"Cette grève n'est objectivement pas populaire et a été peu suivie" estime Thierry Evens, porte-parole de l'Union des Classes Moyennes. "Je tiens à faire remarquer que les organisations syndicales ne perdent pas d'affiliés en période de grève, que du contraire, nous convainquons les travailleurs" tempère Myriam Delmée pour le SETca.

Ils répondaient aux nombreuses questions des internautes de lalibre.be ce mardi midi. Avant de laisser la parole au SETca, au nom de l'UCM, Thierry Evens est revenu sur le mouvement syndical de ce 30 janvier: "Nous sommes démunis face à ce qu'il faut bien appeler la violence d'une minorité. (...) Nous allons d'ailleurs travailler davantage avec les réseaux sociaux pour que la majorité silencieuse ne le soit plus" explique-t-il. Une image que refuse Myriam Delmée qui rétorque: "Je n'ai pas vu hier de gros bras intimidants mais plutôt des braseros vu la température et quelques barbecues...".

Pour L'UCM, il est injuste d'accabler l'Union Européenne et de la rendre responsable de la crise: "La solution à la plupart de nos problèmes n'est pas moins d'Europe mais plus d'Europe si nous voulons préserver notre modèle social dans une économie mondialisée. (...) Il n'y a pas d'autre choix raisonnable que d'approfondir l'Europe" juge Thierry Evens.

Pourquoi la grève a-t-elle été moins suivie dans le Nord que dans le Sud du pays s'interrogent certains internautes: "L'opinion publique flamande est sans doute mieux conscientisée à la nécessité d'avoir des finances saines, de travailler plus longtemps et de dynamiser le marché du travail" explique l'UCM.

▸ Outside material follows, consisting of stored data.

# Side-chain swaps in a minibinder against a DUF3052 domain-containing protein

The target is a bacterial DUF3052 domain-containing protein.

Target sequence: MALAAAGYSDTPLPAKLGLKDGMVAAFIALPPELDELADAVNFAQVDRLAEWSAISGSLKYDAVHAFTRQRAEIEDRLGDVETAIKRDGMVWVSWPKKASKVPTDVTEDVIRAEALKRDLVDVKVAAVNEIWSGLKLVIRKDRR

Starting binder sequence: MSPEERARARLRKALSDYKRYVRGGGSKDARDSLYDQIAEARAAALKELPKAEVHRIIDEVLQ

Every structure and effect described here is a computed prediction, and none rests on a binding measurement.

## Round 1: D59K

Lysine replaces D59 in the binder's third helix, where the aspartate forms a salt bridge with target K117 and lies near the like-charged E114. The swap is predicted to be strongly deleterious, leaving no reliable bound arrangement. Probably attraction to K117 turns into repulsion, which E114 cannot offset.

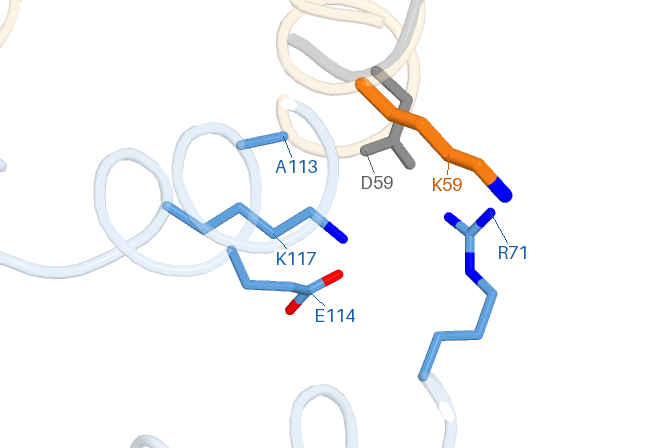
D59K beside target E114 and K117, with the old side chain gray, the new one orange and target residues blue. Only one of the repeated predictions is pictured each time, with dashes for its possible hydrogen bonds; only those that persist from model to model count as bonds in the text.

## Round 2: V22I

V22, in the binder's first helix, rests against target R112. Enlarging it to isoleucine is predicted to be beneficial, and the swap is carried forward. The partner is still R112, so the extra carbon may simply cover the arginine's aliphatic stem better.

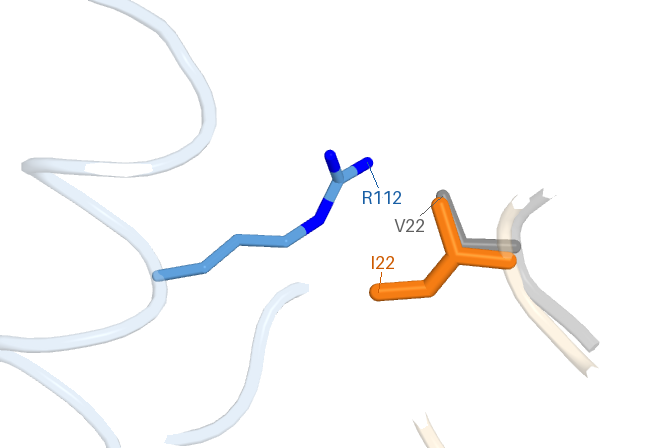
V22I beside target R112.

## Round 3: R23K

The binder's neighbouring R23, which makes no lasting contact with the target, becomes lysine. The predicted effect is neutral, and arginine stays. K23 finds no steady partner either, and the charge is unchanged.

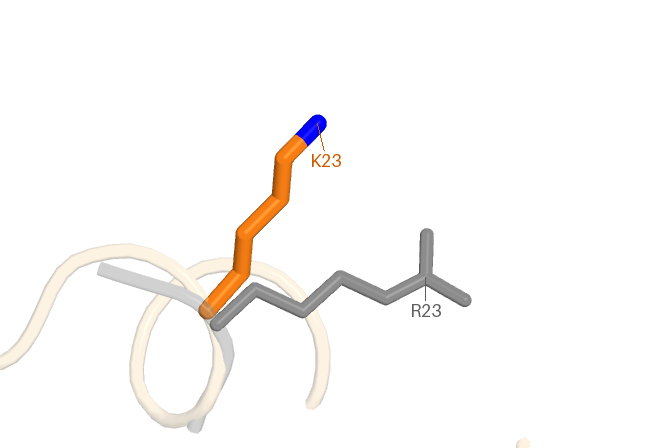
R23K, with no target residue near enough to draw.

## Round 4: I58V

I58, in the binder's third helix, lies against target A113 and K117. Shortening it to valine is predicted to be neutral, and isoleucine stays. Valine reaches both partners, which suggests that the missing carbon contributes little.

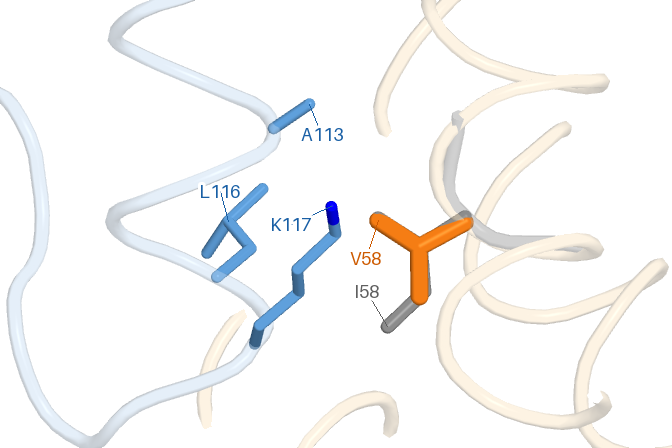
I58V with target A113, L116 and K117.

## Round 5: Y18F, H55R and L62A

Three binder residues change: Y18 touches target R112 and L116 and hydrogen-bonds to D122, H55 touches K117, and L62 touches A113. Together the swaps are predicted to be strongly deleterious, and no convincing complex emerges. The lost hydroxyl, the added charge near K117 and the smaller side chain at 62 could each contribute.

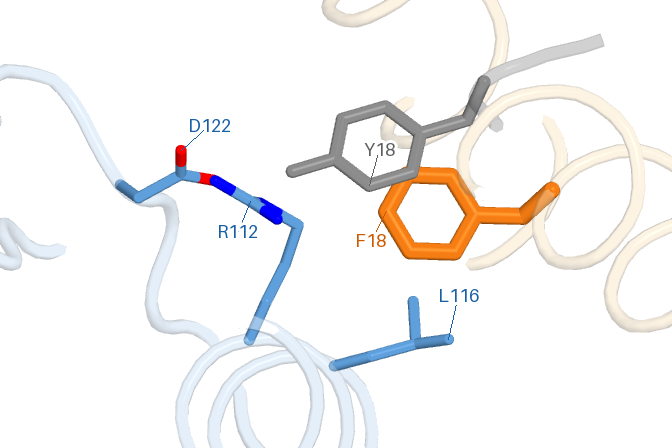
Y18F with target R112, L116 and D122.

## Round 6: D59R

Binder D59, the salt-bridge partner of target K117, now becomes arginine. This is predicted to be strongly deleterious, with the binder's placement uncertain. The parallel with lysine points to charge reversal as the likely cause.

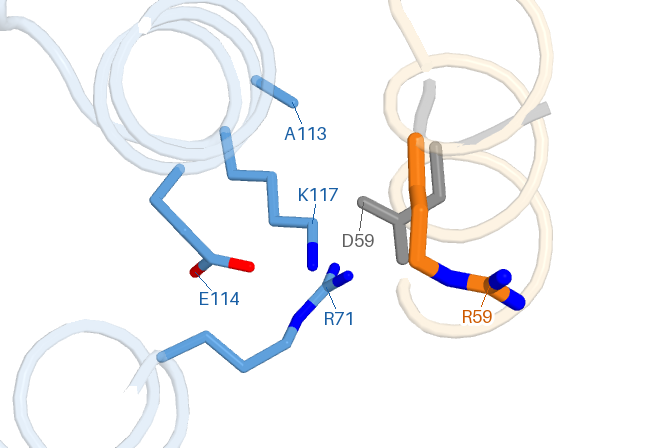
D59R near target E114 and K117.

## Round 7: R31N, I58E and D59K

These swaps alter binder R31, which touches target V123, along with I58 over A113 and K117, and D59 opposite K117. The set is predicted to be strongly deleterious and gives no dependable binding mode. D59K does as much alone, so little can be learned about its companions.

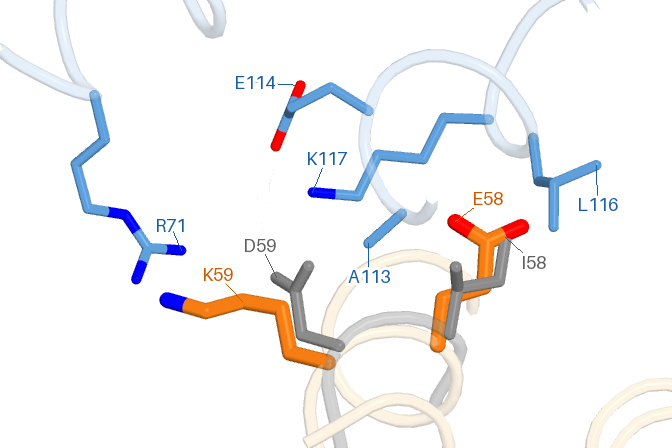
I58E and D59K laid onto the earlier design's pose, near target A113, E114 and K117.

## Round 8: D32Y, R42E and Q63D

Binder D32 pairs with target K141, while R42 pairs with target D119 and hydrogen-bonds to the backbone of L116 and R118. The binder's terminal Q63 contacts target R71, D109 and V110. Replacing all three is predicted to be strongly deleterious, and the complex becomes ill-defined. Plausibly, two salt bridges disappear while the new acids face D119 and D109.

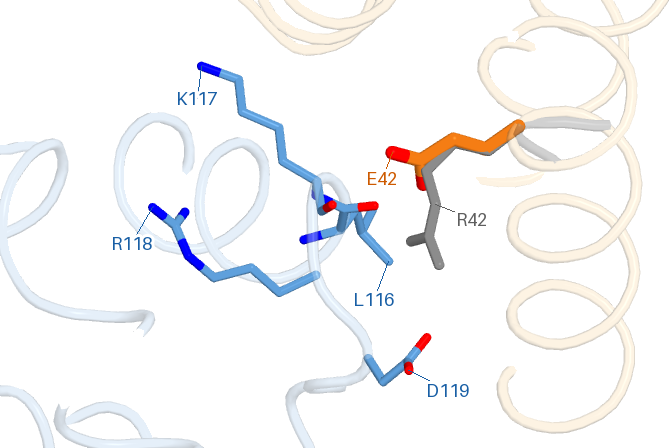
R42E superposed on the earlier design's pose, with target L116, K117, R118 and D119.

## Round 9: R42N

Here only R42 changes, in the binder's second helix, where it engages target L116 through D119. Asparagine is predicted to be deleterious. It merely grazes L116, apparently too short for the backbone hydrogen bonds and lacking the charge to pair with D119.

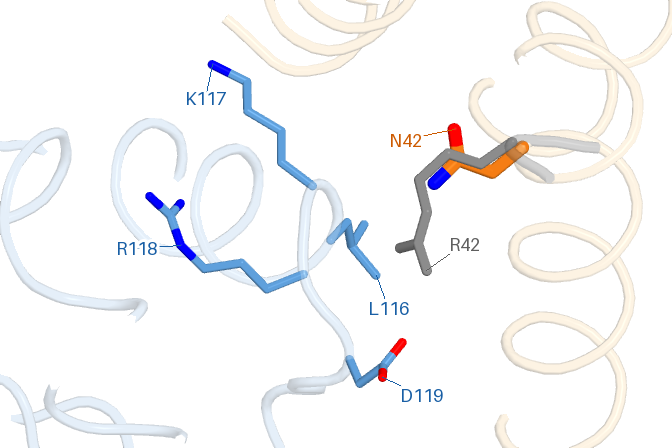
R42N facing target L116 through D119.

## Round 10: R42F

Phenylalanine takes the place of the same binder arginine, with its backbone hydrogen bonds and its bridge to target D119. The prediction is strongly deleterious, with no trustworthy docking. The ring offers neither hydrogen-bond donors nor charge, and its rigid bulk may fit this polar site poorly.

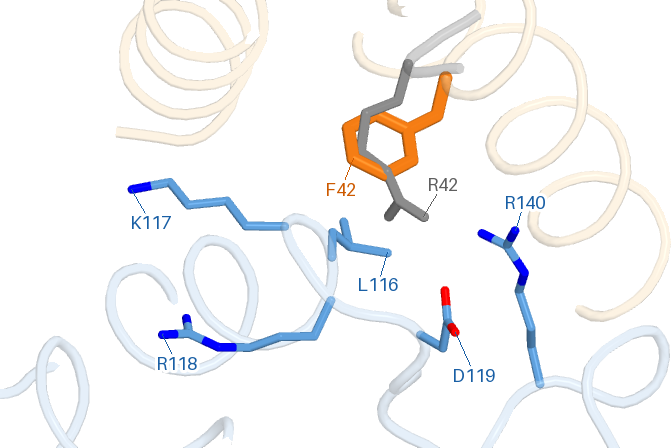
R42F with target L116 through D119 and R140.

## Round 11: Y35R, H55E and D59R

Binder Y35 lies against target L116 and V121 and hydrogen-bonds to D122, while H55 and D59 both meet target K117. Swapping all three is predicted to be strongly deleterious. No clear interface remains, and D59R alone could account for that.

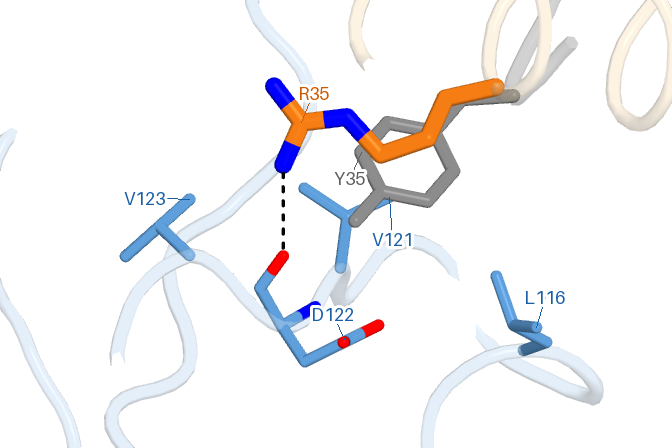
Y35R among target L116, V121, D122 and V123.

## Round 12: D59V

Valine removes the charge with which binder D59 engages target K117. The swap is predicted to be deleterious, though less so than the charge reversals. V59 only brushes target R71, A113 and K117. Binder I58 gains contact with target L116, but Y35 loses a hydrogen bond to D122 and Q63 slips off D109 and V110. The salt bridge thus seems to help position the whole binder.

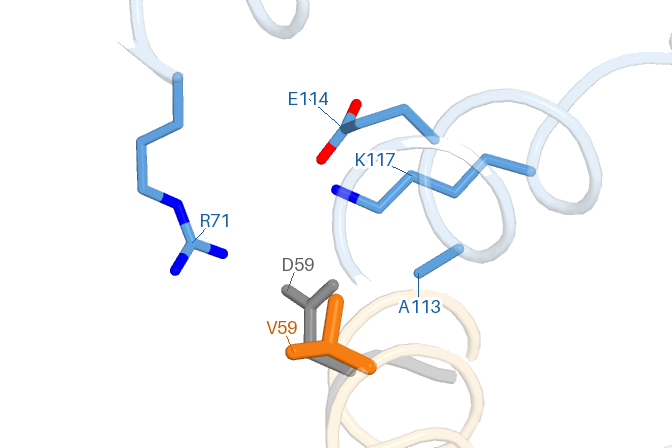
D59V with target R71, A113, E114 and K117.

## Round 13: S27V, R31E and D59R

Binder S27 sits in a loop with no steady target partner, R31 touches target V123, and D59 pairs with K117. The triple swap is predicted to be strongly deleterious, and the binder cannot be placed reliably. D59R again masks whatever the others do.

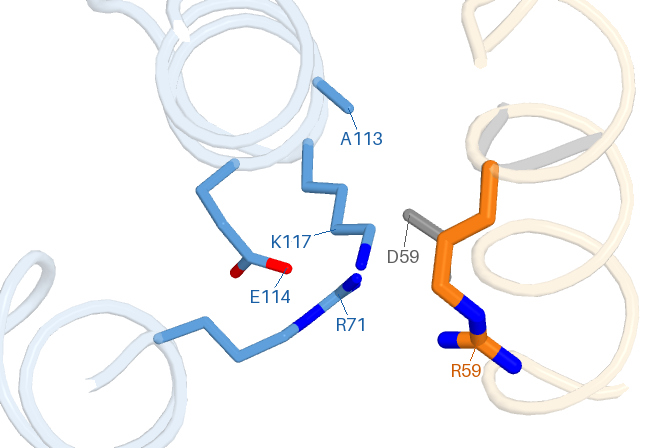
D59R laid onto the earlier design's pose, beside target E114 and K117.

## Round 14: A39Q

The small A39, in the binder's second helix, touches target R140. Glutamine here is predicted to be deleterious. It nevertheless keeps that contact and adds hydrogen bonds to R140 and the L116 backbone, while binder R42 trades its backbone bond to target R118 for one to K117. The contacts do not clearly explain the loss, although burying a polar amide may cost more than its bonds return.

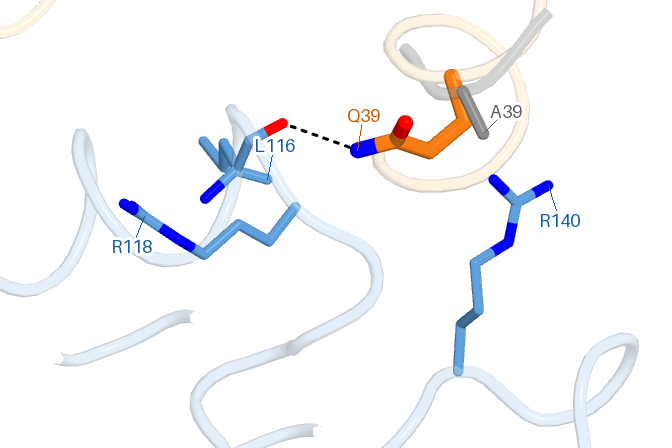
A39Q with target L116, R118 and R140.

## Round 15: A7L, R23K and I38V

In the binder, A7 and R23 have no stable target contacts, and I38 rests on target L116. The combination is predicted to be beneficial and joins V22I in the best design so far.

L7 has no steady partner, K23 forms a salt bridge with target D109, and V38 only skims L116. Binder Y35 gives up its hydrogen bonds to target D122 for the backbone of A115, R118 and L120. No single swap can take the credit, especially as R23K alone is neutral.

De son côté Myriam Delmée explique: " Nous sommes pour la concertation mais avant que les mesures ne soient prises. Une vraie concertation sur tous les sujets, en profondeur et pas des mesurettes cosmétiques pour dire, "allez, on vous donne des cacahuètes, soyez contents"!. Et la représentante de la SETca terminera son échange avec les internautes sur cette phrase: "Ensemble, on est plus fort! ".